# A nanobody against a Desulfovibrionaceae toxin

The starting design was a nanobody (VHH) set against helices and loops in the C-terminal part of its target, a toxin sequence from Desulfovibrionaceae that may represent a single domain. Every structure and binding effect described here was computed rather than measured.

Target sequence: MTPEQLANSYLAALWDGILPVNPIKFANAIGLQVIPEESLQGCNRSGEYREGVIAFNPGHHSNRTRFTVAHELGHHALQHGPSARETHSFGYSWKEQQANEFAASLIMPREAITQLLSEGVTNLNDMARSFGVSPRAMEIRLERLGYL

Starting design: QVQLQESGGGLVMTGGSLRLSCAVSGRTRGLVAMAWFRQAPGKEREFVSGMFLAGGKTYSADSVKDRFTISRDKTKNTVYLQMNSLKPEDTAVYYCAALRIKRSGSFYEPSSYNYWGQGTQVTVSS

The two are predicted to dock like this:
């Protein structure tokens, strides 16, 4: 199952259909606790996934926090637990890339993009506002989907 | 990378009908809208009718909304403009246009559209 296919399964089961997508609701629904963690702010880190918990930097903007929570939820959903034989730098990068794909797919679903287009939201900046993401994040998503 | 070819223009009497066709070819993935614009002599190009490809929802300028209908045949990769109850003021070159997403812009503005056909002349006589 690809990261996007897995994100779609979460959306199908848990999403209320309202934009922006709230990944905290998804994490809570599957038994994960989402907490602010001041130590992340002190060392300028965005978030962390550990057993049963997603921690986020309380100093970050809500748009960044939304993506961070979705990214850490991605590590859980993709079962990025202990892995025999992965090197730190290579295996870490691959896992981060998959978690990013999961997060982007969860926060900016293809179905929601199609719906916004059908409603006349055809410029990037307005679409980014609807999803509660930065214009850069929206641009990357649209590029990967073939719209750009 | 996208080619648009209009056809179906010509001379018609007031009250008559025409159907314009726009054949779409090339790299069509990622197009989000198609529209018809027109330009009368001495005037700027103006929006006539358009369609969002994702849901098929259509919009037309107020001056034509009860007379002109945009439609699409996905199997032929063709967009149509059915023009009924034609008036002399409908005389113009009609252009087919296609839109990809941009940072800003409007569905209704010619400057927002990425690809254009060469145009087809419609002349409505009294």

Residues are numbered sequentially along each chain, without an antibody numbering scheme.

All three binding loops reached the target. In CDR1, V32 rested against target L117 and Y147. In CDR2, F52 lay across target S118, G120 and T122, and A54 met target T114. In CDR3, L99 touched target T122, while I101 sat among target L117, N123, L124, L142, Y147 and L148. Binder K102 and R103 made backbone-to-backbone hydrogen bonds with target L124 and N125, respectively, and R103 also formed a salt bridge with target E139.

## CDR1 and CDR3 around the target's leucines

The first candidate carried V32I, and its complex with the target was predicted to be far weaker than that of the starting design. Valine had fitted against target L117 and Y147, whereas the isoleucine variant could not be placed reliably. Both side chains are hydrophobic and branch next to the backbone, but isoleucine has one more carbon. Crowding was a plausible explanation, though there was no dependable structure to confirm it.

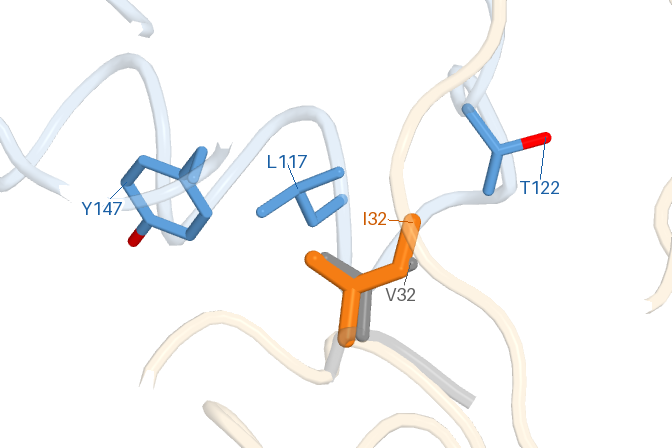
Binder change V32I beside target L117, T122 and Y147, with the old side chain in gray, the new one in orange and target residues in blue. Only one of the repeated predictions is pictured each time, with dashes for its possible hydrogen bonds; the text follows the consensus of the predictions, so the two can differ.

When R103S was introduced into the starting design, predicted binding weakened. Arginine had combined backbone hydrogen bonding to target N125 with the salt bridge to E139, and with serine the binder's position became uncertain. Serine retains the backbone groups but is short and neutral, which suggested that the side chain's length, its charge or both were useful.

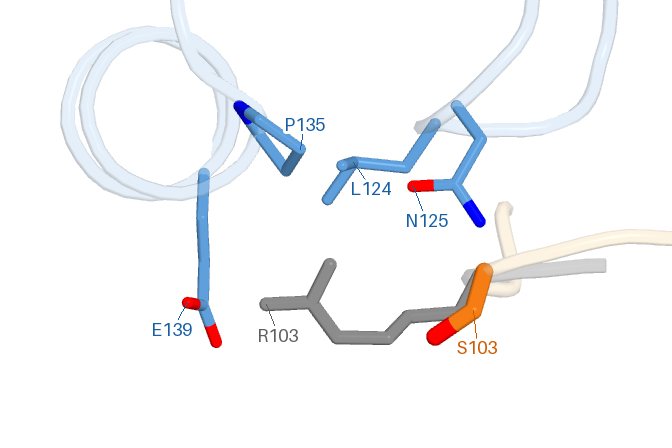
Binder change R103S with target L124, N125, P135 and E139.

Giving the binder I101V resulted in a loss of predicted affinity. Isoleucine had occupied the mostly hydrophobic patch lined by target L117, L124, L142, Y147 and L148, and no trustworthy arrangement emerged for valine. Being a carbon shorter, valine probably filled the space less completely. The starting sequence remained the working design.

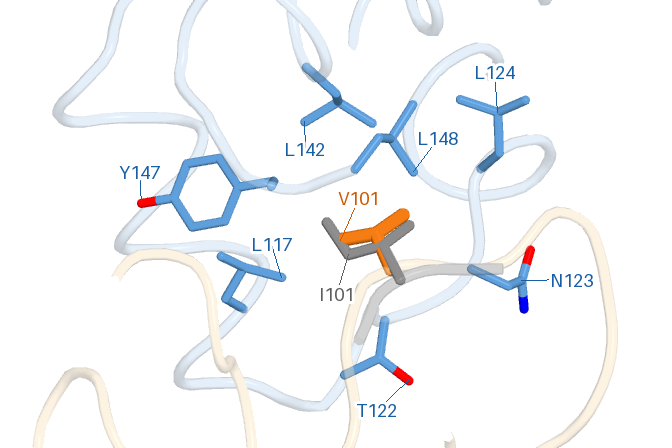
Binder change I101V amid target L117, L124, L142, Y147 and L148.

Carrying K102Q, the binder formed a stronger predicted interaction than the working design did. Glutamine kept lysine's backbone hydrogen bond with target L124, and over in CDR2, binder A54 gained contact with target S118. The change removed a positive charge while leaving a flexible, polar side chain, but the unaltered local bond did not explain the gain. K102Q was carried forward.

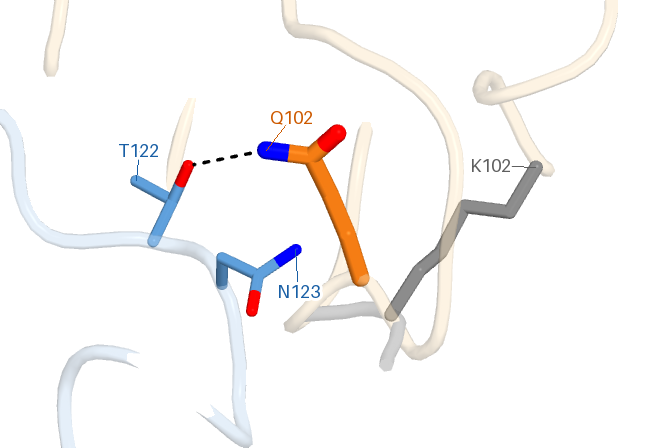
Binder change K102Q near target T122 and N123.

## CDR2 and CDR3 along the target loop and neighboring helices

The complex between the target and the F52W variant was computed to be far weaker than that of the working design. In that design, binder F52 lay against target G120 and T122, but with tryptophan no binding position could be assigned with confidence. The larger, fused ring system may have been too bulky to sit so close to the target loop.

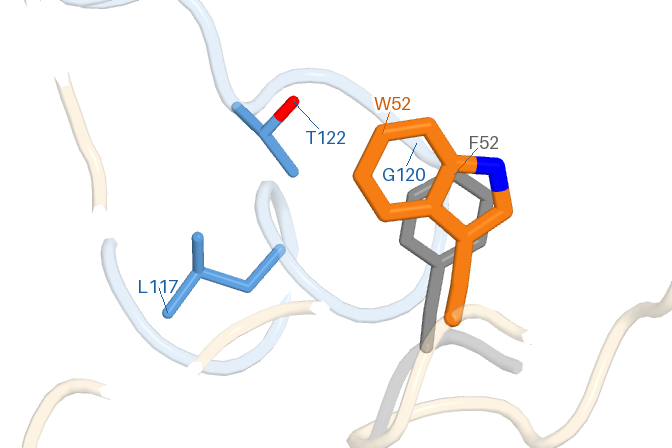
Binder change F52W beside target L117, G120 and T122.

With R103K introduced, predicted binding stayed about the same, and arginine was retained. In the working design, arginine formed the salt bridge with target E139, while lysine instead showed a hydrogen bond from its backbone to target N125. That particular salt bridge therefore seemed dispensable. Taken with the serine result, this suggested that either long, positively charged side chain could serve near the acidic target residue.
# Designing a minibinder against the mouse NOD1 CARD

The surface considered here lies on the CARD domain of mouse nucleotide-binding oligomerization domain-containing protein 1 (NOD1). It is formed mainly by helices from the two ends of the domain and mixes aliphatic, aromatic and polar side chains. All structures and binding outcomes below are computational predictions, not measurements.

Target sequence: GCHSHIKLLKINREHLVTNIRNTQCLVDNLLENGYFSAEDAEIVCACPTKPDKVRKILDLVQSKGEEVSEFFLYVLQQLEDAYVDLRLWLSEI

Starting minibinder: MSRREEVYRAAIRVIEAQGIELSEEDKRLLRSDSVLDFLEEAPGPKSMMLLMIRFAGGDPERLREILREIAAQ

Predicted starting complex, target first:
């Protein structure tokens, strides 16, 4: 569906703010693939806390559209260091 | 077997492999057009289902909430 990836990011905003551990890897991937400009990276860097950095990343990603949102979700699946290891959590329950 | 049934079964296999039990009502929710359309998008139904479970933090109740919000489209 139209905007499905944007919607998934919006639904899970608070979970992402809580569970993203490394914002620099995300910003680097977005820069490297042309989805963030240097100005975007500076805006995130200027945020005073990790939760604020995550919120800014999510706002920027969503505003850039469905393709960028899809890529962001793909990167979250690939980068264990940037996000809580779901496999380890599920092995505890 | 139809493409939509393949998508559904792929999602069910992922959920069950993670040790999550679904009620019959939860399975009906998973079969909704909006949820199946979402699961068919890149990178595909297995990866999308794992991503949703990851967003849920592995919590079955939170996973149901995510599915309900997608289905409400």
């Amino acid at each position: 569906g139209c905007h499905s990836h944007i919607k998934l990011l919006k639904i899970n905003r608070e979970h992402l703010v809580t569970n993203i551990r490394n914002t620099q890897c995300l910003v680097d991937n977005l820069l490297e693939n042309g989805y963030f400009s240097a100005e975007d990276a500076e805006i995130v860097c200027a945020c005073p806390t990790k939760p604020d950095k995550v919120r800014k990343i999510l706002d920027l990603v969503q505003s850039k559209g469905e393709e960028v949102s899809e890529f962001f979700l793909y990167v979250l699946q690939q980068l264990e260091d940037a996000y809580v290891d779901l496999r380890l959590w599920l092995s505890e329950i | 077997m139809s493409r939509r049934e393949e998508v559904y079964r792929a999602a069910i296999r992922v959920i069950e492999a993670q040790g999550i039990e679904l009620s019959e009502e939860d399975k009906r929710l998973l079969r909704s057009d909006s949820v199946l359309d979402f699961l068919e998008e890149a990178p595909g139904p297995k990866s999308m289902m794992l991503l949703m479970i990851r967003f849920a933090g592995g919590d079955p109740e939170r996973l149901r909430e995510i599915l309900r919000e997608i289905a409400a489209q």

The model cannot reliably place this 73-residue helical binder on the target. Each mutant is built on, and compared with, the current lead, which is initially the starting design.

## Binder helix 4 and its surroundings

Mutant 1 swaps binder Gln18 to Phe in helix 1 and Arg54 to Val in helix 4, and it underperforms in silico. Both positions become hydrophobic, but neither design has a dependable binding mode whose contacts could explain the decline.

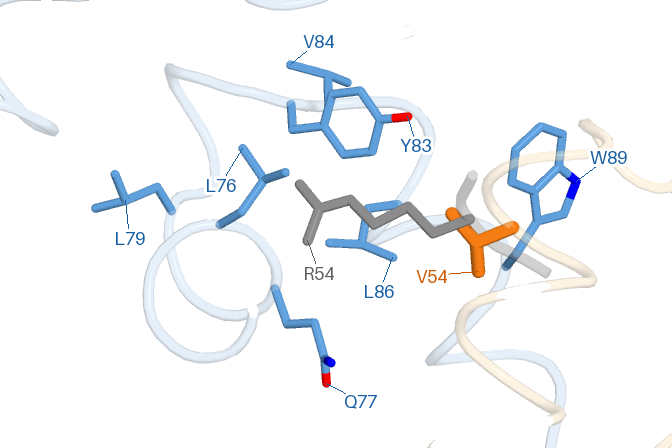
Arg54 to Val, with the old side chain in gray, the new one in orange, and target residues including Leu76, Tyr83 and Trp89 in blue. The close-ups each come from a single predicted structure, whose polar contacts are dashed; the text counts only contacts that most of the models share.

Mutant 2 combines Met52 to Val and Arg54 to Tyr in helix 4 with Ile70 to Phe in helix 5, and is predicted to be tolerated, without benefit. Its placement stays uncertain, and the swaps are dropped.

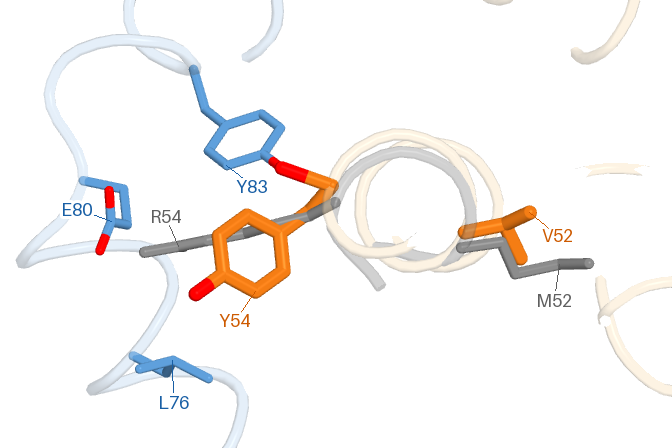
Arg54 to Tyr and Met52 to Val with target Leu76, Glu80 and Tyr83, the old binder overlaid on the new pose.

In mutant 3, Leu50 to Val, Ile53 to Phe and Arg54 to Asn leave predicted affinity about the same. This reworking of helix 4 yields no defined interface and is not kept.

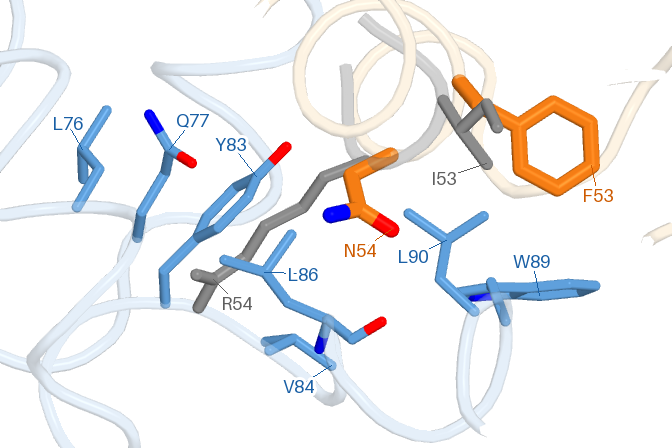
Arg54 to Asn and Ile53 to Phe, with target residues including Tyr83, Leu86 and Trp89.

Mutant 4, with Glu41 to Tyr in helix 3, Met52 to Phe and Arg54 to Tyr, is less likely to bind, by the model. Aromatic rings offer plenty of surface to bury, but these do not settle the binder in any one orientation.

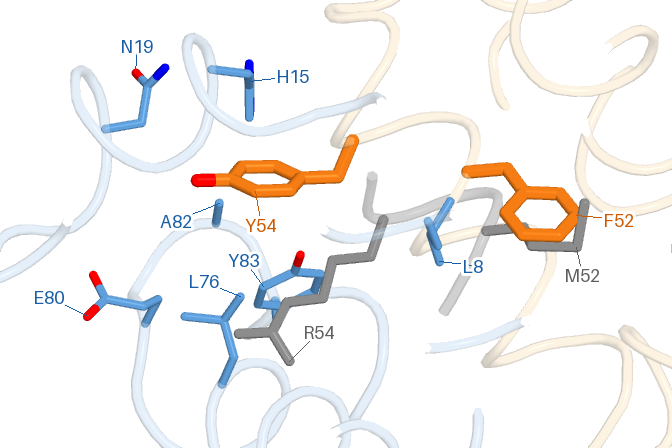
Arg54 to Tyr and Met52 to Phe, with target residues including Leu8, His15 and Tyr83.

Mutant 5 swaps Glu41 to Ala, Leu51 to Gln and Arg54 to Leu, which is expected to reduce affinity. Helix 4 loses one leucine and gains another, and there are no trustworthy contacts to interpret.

### WORK REQUIRED
Exact reproduction is required: output the lines from the start of the entries above through the line with "The two are".

### EXERCISE RESPONSE
# A nanobody against a Desulfovibrionaceae toxin

The starting design was a nanobody (VHH) set against helices and loops in the C-terminal part of its target, a toxin sequence from Desulfovibrionaceae that may represent a single domain. Every structure and binding effect described here was computed rather than measured.

Target sequence: MTPEQLANSYLAALWDGILPVNPIKFANAIGLQVIPEESLQGCNRSGEYREGVIAFNPGHHSNRTRFTVAHELGHHALQHGPSARETHSFGYSWKEQQANEFAASLIMPREAITQLLSEGVTNLNDMARSFGVSPRAMEIRLERLGYL

Starting design: QVQLQESGGGLVMTGGSLRLSCAVSGRTRGLVAMAWFRQAPGKEREFVSGMFLAGGKTYSADSVKDRFTISRDKTKNTVYLQMNSLKPEDTAVYYCAALRIKRSGSFYEPSSYNYWGQGTQVTVSS

The two are predicted to dock like this:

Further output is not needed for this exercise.